Denise Deslauriers said:
To make matters that much worse, we moved to GA in January, he is now $3000 in debt and just finally got a job. Neither of us can afford the house we rent without each other or a roommate. And since he's currently in debt, he can't really afford it with or without me or a roommate. We are literally stuck together until he is out of debt and I can find a new place to live. As much as I don't like him for disrespecting me and for defending her when she makes me uncomfortable, I could not leave him to the streets when our families and friends are 1100 miles away. But I do NOT see him in my future.

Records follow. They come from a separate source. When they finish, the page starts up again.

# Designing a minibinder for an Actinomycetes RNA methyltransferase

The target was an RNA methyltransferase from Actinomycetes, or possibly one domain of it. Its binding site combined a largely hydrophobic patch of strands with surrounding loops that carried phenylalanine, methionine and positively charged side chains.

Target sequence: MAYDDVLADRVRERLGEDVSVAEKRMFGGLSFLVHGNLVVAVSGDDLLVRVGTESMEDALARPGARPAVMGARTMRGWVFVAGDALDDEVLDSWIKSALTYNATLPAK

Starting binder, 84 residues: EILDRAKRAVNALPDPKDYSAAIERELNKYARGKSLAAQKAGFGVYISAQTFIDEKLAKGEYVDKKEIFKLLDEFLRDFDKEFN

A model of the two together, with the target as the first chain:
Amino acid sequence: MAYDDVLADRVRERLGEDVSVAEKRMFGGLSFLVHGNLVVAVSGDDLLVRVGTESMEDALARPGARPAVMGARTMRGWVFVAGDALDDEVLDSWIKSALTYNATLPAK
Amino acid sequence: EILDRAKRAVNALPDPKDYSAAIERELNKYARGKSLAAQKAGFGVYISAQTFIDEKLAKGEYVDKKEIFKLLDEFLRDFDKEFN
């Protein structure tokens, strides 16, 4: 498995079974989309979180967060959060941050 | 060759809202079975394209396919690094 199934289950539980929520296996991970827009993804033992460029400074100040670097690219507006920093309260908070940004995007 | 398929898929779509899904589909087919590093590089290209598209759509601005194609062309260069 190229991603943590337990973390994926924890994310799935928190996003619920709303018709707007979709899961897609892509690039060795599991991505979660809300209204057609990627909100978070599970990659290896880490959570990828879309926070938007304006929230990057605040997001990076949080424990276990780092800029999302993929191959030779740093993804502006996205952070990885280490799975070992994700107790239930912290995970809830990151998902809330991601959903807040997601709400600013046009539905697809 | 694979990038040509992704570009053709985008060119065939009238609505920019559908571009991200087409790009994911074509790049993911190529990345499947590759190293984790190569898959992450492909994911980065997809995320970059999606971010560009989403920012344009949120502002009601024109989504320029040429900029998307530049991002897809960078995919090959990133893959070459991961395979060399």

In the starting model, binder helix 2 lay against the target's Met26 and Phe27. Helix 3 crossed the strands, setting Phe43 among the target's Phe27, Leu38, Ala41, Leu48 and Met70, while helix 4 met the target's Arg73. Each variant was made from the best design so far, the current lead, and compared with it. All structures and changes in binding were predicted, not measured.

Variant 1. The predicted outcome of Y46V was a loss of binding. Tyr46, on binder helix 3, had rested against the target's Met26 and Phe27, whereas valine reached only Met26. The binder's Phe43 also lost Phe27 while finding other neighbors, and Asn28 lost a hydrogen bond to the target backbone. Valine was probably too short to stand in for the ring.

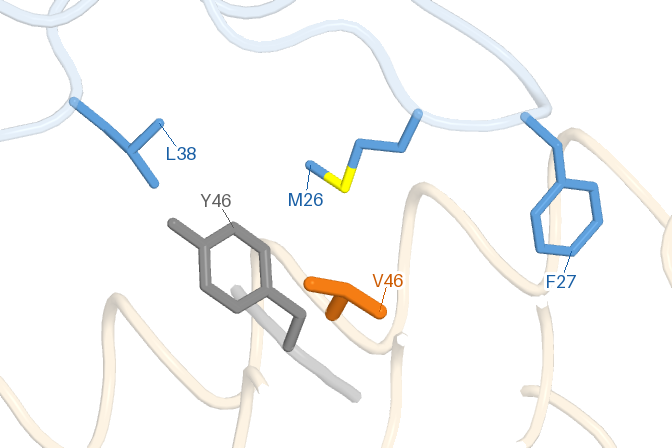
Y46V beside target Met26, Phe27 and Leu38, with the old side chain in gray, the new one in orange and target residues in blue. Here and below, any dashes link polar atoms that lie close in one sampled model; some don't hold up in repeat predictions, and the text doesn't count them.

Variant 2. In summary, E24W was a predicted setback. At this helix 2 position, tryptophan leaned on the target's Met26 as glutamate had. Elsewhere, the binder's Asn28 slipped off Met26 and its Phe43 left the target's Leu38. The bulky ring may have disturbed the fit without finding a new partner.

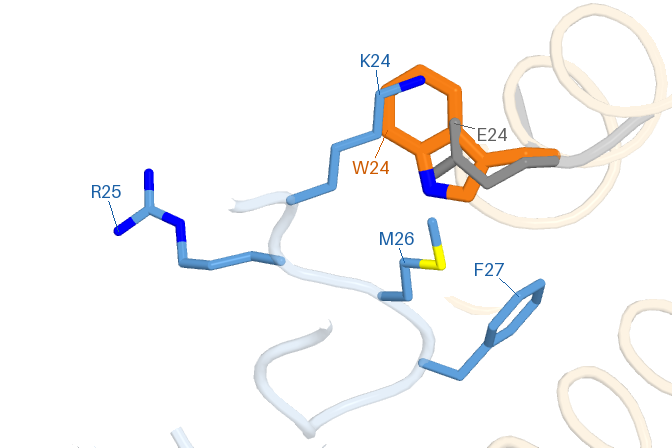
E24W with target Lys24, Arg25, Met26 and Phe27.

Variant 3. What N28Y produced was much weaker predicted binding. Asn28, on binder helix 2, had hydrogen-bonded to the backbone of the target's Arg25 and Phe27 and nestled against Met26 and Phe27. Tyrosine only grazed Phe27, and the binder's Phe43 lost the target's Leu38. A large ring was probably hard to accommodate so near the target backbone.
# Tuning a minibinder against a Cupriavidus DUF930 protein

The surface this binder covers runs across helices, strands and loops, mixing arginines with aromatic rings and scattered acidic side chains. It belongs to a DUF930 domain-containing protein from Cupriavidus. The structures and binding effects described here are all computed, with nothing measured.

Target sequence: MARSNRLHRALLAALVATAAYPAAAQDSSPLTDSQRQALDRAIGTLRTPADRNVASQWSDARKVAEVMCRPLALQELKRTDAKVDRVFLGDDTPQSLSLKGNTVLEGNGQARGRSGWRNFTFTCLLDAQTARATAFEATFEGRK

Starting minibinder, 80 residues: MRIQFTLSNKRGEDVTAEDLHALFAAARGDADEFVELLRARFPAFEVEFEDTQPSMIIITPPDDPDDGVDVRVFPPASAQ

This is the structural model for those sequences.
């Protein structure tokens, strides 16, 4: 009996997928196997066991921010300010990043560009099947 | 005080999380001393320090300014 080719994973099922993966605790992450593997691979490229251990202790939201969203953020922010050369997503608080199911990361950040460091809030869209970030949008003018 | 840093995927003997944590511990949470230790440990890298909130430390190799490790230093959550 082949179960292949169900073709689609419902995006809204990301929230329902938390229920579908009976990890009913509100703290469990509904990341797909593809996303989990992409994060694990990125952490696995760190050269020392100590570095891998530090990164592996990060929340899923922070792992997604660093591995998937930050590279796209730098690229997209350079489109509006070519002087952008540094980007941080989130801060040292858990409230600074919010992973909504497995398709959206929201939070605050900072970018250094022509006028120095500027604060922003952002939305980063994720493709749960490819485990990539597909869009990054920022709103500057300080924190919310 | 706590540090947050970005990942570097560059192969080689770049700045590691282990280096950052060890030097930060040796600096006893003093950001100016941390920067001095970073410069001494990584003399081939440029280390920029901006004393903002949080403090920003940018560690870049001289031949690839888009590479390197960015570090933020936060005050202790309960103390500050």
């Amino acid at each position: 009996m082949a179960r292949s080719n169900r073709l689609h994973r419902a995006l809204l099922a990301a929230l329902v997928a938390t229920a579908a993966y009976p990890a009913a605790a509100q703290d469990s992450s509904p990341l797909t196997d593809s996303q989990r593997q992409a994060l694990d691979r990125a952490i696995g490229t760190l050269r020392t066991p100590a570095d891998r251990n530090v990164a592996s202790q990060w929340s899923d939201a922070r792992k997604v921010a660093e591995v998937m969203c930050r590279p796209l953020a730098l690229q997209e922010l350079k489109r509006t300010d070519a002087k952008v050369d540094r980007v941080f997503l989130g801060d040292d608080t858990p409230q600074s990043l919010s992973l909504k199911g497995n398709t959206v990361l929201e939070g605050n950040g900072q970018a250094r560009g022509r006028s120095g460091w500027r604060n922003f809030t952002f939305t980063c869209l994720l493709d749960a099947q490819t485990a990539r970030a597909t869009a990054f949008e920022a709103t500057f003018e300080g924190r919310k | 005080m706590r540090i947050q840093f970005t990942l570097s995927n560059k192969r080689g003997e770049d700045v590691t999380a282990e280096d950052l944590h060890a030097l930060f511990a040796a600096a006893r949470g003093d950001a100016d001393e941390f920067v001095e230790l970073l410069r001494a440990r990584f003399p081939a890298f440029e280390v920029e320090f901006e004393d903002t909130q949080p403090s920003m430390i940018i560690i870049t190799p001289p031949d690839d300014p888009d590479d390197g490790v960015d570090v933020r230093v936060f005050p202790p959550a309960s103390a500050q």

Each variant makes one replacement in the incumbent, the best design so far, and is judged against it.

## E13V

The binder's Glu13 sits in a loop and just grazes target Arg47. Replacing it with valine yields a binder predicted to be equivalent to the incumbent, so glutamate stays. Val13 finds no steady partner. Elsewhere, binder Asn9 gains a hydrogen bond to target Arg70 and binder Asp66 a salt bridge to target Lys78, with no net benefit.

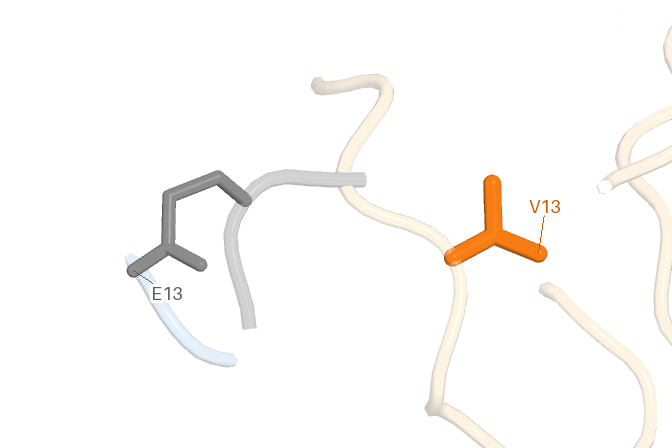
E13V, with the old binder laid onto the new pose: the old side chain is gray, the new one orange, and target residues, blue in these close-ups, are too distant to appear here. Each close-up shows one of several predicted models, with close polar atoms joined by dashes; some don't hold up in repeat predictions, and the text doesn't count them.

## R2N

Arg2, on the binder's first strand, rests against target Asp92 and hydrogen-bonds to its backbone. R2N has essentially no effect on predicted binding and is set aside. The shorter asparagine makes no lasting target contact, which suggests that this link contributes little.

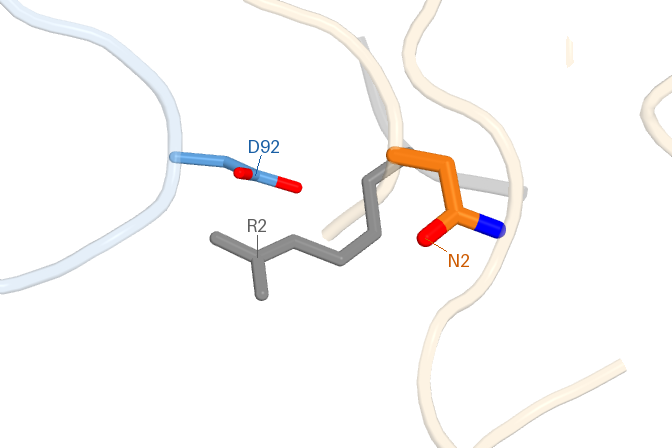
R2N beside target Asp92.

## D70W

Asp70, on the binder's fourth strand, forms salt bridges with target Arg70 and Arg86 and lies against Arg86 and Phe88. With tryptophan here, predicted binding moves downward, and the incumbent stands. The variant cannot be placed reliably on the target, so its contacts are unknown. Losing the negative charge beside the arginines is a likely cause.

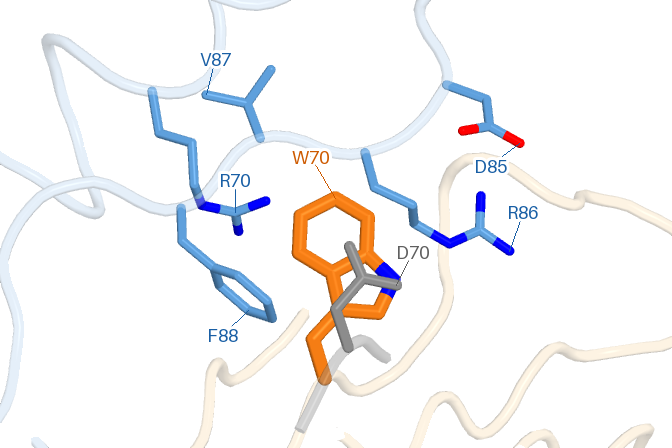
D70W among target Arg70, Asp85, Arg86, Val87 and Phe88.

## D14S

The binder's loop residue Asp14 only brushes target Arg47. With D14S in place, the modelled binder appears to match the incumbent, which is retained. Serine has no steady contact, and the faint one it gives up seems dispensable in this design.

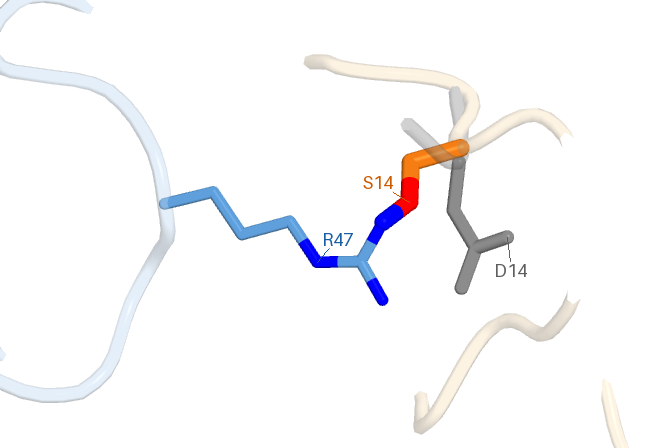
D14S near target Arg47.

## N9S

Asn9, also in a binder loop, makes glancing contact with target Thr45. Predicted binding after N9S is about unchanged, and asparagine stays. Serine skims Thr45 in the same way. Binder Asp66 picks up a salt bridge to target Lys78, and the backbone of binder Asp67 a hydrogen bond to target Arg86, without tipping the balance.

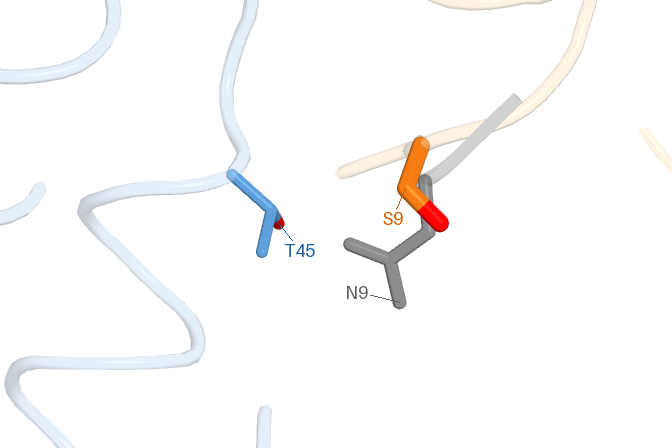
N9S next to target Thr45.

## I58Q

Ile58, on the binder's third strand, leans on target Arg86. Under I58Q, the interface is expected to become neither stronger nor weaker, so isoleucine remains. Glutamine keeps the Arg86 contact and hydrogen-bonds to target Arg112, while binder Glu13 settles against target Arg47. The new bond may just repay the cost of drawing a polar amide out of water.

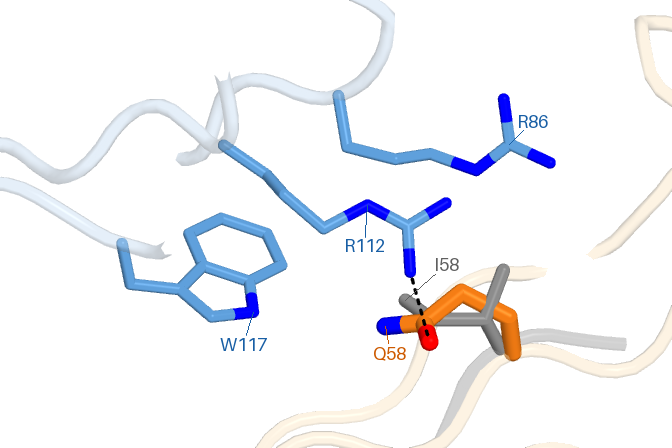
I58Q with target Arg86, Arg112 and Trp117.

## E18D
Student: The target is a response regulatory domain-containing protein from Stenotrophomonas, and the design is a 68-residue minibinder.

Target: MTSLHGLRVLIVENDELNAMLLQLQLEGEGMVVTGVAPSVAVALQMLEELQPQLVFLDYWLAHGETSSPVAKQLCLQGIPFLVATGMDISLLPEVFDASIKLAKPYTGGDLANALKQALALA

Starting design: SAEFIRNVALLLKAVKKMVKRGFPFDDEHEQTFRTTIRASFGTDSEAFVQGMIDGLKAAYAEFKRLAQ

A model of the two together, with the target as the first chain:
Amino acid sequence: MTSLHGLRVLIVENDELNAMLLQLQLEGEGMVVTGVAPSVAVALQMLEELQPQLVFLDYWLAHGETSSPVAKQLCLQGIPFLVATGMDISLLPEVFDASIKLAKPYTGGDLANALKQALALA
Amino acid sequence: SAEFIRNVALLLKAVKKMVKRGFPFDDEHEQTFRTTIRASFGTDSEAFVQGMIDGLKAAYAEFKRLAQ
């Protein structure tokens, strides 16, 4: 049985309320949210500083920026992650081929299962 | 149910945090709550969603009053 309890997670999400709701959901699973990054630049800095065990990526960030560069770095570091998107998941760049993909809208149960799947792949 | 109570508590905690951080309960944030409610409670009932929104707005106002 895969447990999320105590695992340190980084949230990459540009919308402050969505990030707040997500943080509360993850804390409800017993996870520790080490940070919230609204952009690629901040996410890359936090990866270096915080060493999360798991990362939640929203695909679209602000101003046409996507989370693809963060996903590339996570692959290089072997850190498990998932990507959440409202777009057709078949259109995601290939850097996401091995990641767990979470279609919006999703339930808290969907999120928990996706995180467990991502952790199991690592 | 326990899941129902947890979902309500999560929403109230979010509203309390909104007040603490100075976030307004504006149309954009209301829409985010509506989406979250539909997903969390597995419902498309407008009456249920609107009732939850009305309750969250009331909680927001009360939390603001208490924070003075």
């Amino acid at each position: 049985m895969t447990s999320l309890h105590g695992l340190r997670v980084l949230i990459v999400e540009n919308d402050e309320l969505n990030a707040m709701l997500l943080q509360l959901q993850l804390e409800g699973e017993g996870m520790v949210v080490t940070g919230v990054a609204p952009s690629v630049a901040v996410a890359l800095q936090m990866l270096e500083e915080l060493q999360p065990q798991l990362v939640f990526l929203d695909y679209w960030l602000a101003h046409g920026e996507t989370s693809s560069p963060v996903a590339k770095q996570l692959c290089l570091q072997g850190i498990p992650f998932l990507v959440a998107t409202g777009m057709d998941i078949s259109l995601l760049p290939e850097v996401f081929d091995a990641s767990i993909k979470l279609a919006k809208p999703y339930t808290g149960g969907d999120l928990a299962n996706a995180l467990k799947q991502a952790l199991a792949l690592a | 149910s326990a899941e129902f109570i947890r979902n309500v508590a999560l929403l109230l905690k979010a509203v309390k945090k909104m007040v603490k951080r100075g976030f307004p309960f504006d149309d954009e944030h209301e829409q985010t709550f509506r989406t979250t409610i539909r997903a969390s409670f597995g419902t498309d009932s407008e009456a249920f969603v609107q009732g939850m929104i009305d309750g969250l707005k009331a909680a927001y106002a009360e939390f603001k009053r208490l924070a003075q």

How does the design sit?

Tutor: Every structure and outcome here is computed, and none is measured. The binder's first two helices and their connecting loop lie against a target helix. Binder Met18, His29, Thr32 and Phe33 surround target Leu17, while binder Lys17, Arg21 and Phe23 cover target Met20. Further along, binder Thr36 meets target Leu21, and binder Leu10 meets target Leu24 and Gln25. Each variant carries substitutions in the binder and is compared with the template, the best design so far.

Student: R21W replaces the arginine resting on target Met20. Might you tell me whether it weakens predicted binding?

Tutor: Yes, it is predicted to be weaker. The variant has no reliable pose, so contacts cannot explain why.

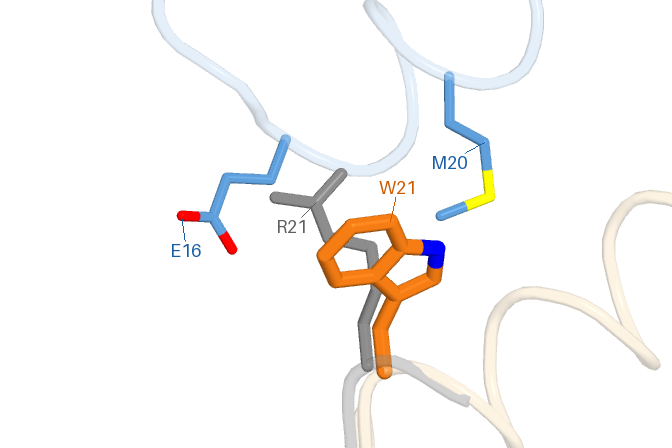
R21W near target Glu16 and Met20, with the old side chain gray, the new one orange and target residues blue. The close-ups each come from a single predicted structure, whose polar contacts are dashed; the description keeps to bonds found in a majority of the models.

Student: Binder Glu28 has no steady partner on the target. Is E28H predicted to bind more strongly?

It hurts more that I gave up things to me that I always dreamed of to have a life with him. He is very anti-marriage and anti-children. And my whole life, all I wanted was a family of my own. I grew up in an abusive and unhealthy home, I never had what most people consider a family. I knew he'd never give me a ring, his last name and some rugrats to call me mommy. But I told him that if he loved me, and could handle having only me for the rest of his life, than I could move past what he could not give and focus on what he could give. Now he chooses to keep a girl from his past in his very close present no matter how I feel and I am the one being childish and lacking understanding.

He actually wanted to visit her ALONE for a week of vacation!!! We haven't had the time nor money to go on vacation together, and he wants to go for a week to be with HER!!! I think I have given him more time and patience to handle this situation with her than most would have. Now I'm just tired and hurt.
Lost my original post.
You mentioned you grew up with abuse. Abuse usually means emotional chaos. I know from experience that I have repeated a pattern of unhealthy relationships that began in childhood. Some people choose current partners that elicit feelings of long ago (emotional chaos, mistrust) because on a deep level that is what we are familiar with and know.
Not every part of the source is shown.